= Source records =
══════

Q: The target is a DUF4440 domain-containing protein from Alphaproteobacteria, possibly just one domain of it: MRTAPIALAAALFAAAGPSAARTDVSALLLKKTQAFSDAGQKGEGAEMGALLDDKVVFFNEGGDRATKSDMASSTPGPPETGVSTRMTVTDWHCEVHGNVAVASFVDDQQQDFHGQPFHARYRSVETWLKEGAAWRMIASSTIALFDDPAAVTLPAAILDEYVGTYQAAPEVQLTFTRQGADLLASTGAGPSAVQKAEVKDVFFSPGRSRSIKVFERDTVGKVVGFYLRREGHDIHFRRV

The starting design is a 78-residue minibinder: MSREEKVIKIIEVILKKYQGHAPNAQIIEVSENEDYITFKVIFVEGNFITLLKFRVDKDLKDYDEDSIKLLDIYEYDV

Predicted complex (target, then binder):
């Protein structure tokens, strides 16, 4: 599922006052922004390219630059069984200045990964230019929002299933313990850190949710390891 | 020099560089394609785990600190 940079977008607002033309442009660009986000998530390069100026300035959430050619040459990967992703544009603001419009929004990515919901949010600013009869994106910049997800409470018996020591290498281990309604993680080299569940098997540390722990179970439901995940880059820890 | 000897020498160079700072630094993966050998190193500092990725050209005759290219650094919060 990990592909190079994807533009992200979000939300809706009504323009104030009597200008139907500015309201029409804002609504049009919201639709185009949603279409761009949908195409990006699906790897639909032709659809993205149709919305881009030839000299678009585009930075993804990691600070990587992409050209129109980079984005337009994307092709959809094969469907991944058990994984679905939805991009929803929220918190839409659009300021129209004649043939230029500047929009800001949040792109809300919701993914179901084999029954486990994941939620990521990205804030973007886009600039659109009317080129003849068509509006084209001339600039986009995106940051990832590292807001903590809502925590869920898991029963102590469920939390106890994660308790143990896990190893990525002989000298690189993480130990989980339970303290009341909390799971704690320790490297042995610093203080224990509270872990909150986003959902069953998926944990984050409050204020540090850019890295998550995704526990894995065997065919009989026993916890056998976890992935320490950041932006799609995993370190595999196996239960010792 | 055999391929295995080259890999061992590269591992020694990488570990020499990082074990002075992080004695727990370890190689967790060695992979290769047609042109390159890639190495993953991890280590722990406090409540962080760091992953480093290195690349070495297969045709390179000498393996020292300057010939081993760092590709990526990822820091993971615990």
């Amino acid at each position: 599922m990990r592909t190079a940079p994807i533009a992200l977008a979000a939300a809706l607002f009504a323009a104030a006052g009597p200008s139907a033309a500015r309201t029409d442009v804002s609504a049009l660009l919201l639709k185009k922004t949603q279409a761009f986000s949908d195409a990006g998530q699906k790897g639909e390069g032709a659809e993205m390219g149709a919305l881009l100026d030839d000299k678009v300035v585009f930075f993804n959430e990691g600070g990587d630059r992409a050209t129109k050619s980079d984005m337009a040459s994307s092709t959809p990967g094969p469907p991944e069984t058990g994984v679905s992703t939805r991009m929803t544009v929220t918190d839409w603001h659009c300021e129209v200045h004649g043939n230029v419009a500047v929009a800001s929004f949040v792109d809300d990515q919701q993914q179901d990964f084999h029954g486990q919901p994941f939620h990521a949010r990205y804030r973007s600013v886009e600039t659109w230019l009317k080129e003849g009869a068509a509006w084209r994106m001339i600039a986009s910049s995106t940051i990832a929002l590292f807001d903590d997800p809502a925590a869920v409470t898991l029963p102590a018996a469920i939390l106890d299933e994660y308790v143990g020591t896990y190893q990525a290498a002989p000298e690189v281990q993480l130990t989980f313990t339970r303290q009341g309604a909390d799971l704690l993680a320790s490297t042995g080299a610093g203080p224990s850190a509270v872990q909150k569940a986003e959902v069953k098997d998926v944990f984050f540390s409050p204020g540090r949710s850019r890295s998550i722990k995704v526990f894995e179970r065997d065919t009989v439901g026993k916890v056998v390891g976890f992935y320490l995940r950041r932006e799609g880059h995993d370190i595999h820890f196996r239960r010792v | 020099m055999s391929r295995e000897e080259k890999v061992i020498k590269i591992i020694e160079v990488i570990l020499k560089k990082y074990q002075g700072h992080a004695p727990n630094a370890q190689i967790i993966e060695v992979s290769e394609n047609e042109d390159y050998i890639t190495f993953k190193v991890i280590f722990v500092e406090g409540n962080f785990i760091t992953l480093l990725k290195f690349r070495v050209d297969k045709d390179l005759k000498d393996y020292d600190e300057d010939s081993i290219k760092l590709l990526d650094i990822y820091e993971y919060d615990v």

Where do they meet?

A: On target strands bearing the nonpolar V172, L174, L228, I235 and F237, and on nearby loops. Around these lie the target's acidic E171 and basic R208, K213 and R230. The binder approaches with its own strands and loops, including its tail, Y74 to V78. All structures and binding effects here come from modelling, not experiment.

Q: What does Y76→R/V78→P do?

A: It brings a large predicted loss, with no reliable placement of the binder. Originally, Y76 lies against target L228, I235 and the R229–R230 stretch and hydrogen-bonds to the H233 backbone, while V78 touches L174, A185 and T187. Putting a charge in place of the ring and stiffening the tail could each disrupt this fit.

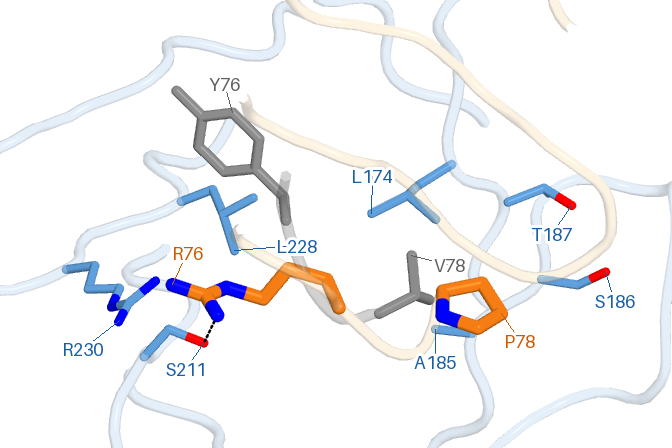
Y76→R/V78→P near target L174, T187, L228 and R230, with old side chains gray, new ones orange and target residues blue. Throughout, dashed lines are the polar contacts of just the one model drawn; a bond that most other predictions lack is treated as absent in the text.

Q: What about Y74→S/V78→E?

══════

= What the exercise asks =
Pictures aside, return all of the material exactly as written.

= Answer for this exercise =
Q: The target is a DUF4440 domain-containing protein from Alphaproteobacteria, possibly just one domain of it: MRTAPIALAAALFAAAGPSAARTDVSALLLKKTQAFSDAGQKGEGAEMGALLDDKVVFFNEGGDRATKSDMASSTPGPPETGVSTRMTVTDWHCEVHGNVAVASFVDDQQQDFHGQPFHARYRSVETWLKEGAAWRMIASSTIALFDDPAAVTLPAAILDEYVGTYQAAPEVQLTFTRQGADLLASTGAGPSAVQKAEVKDVFFSPGRSRSIKVFERDTVGKVVGFYLRREGHDIHFRRV

The starting design is a 78-residue minibinder: MSREEKVIKIIEVILKKYQGHAPNAQIIEVSENEDYITFKVIFVEGNFITLLKFRVDKDLKDYDEDSIKLLDIYEYDV

Predicted complex (target, then binder):
């Protein structure tokens, strides 16, 4: 599922006052922004390219630059069984200045990964230019929002299933313990850190949710390891 | 020099560089394609785990600190 940079977008607002033309442009660009986000998530390069100026300035959430050619040459990967992703544009603001419009929004990515919901949010600013009869994106910049997800409470018996020591290498281990309604993680080299569940098997540390722990179970439901995940880059820890 | 000897020498160079700072630094993966050998190193500092990725050209005759290219650094919060 990990592909190079994807533009992200979000939300809706009504323009104030009597200008139907500015309201029409804002609504049009919201639709185009949603279409761009949908195409990006699906790897639909032709659809993205149709919305881009030839000299678009585009930075993804990691600070990587992409050209129109980079984005337009994307092709959809094969469907991944058990994984679905939805991009929803929220918190839409659009300021129209004649043939230029500047929009800001949040792109809300919701993914179901084999029954486990994941939620990521990205804030973007886009600039659109009317080129003849068509509006084209001339600039986009995106940051990832590292807001903590809502925590869920898991029963102590469920939390106890994660308790143990896990190893990525002989000298690189993480130990989980339970303290009341909390799971704690320790490297042995610093203080224990509270872990909150986003959902069953998926944990984050409050204020540090850019890295998550995704526990894995065997065919009989026993916890056998976890992935320490950041932006799609995993370190595999196996239960010792 | 055999391929295995080259890999061992590269591992020694990488570990020499990082074990002075992080004695727990370890190689967790060695992979290769047609042109390159890639190495993953991890280590722990406090409540962080760091992953480093290195690349070495297969045709390179000498393996020292300057010939081993760092590709990526990822820091993971615990």
């Amino acid at each position: 599922m990990r592909t190079a940079p994807i533009a992200l977008a979000a939300a809706l607002f009504a323009a104030a006052g009597p200008s139907a033309a500015r309201t029409d442009v804002s609504a049009l660009l919201l639709k185009k922004t949603q279409a761009f986000s949908d195409a990006g998530q699906k790897g639909e390069g032709a659809e993205m390219g149709a919305l881009l100026d030839d000299k678009v300035v585009f930075f993804n959430e990691g600070g990587d630059r992409a050209t129109k050619s980079d984005m337009a040459s994307s092709t959809p990967g094969p469907p991944e069984t058990g994984v679905s992703t939805r991009m929803t544009v929220t918190d839409w603001h659009c300021e129209v200045h004649g043939n230029v419009a500047v929009a800001s929004f949040v792109d809300d990515q919701q993914q179901d990964f084999h029954g486990q919901p994941f939620h990521a949010r990205y804030r973007s600013v886009e600039t659109w230019l009317k080129e003849g009869a068509a509006w084209r994106m001339i600039a986009s910049s995106t940051i990832a929002l590292f807001d903590d997800p809502a925590a869920v409470t898991l029963p102590a018996a469920i939390l106890d299933e994660y308790v143990g020591t896990y190893q990525a290498a002989p000298e690189v281990q993480l130990t989980f313990t339970r303290q009341g309604a909390d799971l704690l993680a320790s490297t042995g080299a610093g203080p224990s850190a509270v872990q909150k569940a986003e959902v069953k098997d998926v944990f984050f540390s409050p204020g540090r949710s850019r890295s998550i722990k995704v526990f894995e179970r065997d065919t009989v439901g026993k916890v056998v390891g976890f992935y320490l995940r950041r932006e799609g880059h995993d370190i595999h820890f196996r239960r010792v | 020099m055999s391929r295995e000897e080259k890999v061992i020498k590269i591992i020694e160079v990488i570990l020499k560089k990082y074990q002075g700072h992080a004695p727990n630094a370890q190689i967790i993966e060695v992979s290769e394609n047609e042109d390159y050998i890639t190495f993953k190193v991890i280590f722990v500092e406090g409540n962080f785990i760091t992953l480093l990725k290195f690349r070495v050209d297969k045709d390179l005759k000498d393996y020292d600190e300057d010939s081993i290219k760092l590709l990526d650094i990822y820091e993971y919060d615990v």

Where do they meet?

A: On target strands bearing the nonpolar V172, L174, L228, I235 and F237, and on nearby loops. Around these lie the target's acidic E171 and basic R208, K213 and R230. The binder approaches with its own strands and loops, including its tail, Y74 to V78. All structures and binding effects here come from modelling, not experiment.

Q: What does Y76→R/V78→P do?

A: It brings a large predicted loss, with no reliable placement of the binder. Originally, Y76 lies against target L228, I235 and the R229–R230 stretch and hydrogen-bonds to the H233 backbone, while V78 touches L174, A185 and T187. Putting a charge in place of the ring and stiffening the tail could each disrupt this fit.

Y76→R/V78→P near target L174, T187, L228 and R230, with old side chains gray, new ones orange and target residues blue. Throughout, dashed lines are the polar contacts of just the one model drawn; a bond that most other predictions lack is treated as absent in the text.

Q: What about Y74→S/V78→E?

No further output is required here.